In the third quarter, New Mexico returned a fumble 18 yards for a touchdown and a 14-10 lead. I remember being nervous but was sure BYU would win the game. Even before the season unfolded, I guess 1996 was special.
Ronney Jenkins would rush for a touchdown to give BYU a 17-14 lead after three quarters. In a way few have done at BYU, Jenkins was given the handoff and sped around the edge on the sweep, untouched into the end zone. But the Cougars weren't out of the woods yet.
Just as the fourth quarter was beginning, New Mexico lined up for a 37-yard field goal to tie the game. The Lobos were kicking toward the north end zone. I can't remember if we were sitting in the NEZ or on the north side of the west stands, but we were sitting on the side where the play lined up and I remember having a really good view of the play.

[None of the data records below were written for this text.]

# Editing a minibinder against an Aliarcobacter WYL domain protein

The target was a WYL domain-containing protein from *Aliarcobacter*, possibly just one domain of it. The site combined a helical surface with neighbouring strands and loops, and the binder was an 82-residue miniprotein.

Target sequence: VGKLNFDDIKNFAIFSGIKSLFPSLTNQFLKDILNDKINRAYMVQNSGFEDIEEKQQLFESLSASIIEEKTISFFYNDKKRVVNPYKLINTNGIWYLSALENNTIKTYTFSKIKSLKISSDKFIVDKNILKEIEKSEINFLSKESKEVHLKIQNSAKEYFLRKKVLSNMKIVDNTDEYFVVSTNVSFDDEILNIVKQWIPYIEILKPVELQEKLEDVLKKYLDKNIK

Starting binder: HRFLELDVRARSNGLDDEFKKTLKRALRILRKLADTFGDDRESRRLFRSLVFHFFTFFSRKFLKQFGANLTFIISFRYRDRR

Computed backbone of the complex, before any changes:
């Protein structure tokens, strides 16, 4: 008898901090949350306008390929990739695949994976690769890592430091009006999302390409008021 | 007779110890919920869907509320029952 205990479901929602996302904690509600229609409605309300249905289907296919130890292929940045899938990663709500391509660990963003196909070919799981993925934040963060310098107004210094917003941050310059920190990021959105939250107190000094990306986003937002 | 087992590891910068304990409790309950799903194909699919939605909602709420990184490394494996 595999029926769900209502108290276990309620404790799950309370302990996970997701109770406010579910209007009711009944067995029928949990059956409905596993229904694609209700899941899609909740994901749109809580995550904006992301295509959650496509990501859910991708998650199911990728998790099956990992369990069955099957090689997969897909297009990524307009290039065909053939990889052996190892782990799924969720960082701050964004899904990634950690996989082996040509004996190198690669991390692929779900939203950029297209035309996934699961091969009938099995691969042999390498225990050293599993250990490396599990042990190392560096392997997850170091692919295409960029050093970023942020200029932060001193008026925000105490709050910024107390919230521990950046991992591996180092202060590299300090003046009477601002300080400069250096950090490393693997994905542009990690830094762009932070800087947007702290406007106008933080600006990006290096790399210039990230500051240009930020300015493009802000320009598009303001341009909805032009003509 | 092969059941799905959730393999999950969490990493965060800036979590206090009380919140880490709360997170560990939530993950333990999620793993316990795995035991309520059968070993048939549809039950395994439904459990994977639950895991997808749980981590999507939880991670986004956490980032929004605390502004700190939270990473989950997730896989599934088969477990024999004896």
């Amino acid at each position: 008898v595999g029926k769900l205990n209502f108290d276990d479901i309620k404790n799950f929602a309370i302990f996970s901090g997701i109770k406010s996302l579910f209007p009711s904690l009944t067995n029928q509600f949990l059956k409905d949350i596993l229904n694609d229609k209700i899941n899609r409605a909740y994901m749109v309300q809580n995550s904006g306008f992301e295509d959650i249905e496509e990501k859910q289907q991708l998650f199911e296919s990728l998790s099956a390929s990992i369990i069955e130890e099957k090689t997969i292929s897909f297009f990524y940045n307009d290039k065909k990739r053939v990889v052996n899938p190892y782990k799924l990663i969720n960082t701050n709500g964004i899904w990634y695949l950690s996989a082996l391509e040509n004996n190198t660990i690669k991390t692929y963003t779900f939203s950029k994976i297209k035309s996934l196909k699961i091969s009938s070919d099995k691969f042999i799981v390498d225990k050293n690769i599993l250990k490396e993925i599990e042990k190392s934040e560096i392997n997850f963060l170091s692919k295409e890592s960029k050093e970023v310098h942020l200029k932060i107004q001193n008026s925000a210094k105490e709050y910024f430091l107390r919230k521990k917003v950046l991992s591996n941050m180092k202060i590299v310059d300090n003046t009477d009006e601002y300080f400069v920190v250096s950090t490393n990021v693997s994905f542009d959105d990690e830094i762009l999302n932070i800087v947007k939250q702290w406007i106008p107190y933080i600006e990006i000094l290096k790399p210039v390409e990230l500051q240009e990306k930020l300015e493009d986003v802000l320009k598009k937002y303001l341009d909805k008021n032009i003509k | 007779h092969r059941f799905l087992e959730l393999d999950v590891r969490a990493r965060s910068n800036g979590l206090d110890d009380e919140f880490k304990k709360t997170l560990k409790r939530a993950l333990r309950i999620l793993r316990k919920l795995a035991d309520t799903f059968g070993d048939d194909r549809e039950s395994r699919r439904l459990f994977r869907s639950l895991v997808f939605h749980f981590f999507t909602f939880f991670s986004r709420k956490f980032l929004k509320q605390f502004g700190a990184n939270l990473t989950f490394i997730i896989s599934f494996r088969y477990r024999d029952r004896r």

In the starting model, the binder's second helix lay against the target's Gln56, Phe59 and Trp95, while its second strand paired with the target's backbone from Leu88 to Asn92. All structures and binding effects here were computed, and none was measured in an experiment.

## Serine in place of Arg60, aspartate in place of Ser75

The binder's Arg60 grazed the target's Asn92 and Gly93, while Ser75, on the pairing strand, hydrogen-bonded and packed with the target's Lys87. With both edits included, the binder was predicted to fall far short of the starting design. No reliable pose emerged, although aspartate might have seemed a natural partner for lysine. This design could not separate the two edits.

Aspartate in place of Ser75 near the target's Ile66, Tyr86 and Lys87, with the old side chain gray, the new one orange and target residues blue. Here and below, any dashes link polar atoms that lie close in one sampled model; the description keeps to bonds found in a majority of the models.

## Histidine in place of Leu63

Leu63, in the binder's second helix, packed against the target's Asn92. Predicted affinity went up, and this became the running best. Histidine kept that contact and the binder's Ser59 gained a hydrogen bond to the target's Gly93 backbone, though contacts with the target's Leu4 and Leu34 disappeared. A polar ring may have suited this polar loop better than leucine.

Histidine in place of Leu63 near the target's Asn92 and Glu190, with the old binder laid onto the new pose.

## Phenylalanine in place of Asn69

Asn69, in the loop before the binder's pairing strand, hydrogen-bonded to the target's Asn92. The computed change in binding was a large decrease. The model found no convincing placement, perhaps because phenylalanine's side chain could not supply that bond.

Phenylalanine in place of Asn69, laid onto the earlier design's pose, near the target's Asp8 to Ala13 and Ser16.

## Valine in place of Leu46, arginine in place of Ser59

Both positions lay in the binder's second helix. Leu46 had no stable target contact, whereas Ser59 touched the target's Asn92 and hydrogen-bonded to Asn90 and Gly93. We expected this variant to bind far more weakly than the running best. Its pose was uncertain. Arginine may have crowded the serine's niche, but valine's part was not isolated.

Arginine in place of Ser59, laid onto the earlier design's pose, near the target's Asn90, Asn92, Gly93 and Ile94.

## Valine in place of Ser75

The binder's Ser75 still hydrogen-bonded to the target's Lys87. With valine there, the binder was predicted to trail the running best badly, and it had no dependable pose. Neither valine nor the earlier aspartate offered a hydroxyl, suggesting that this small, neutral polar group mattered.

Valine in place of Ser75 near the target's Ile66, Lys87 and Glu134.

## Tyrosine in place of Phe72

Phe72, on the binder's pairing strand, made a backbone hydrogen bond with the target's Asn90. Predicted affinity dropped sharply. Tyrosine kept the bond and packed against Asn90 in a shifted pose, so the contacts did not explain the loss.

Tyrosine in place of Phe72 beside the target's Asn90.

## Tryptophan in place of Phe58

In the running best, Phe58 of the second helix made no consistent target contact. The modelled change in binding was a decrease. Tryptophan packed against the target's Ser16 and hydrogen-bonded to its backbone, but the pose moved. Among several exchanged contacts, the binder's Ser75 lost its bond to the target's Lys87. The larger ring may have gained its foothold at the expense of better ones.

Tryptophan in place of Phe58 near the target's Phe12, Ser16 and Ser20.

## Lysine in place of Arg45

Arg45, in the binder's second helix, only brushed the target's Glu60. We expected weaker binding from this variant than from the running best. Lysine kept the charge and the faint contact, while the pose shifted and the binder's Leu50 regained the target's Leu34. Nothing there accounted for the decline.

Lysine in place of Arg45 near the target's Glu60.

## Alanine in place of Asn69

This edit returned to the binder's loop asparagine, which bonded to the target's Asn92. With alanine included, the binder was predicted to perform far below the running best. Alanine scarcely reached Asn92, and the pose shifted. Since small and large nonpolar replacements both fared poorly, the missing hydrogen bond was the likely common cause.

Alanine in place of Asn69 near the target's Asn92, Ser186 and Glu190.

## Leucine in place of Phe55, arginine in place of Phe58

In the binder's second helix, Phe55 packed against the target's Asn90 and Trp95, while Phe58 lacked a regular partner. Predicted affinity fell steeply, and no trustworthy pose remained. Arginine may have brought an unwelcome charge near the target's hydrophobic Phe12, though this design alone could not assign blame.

BYU would go on to win every regular season game after this day by at least 20 points, and in a 14-1 season, something like this play in game four seems to have been largely forgotten. On a defense full of studs — Tim McTyer, Brad Martin, Shea Muirbrook, Henry Bloomfield, Jason Walker — one player came around the edge and blocked that field goal.
Thanks, Omarr Morgan, for securing that win and helping hook me to BYU football.
Having tasted a BYU victory in person, I remember driving home in the evening thinking that I couldn't wait to return to Cougar Stadium. Luckily, later that season I was able to watch a beatdown of UTEP from the press box with Zach's family, who had some connection to Rondo Fehlberg.
I think of this game every year as fall camp concludes and the season begins. When leather meets leather Friday in East Hartford, Connecticut, I'll be thinking of this game 18 years ago and how I became addicted to college football.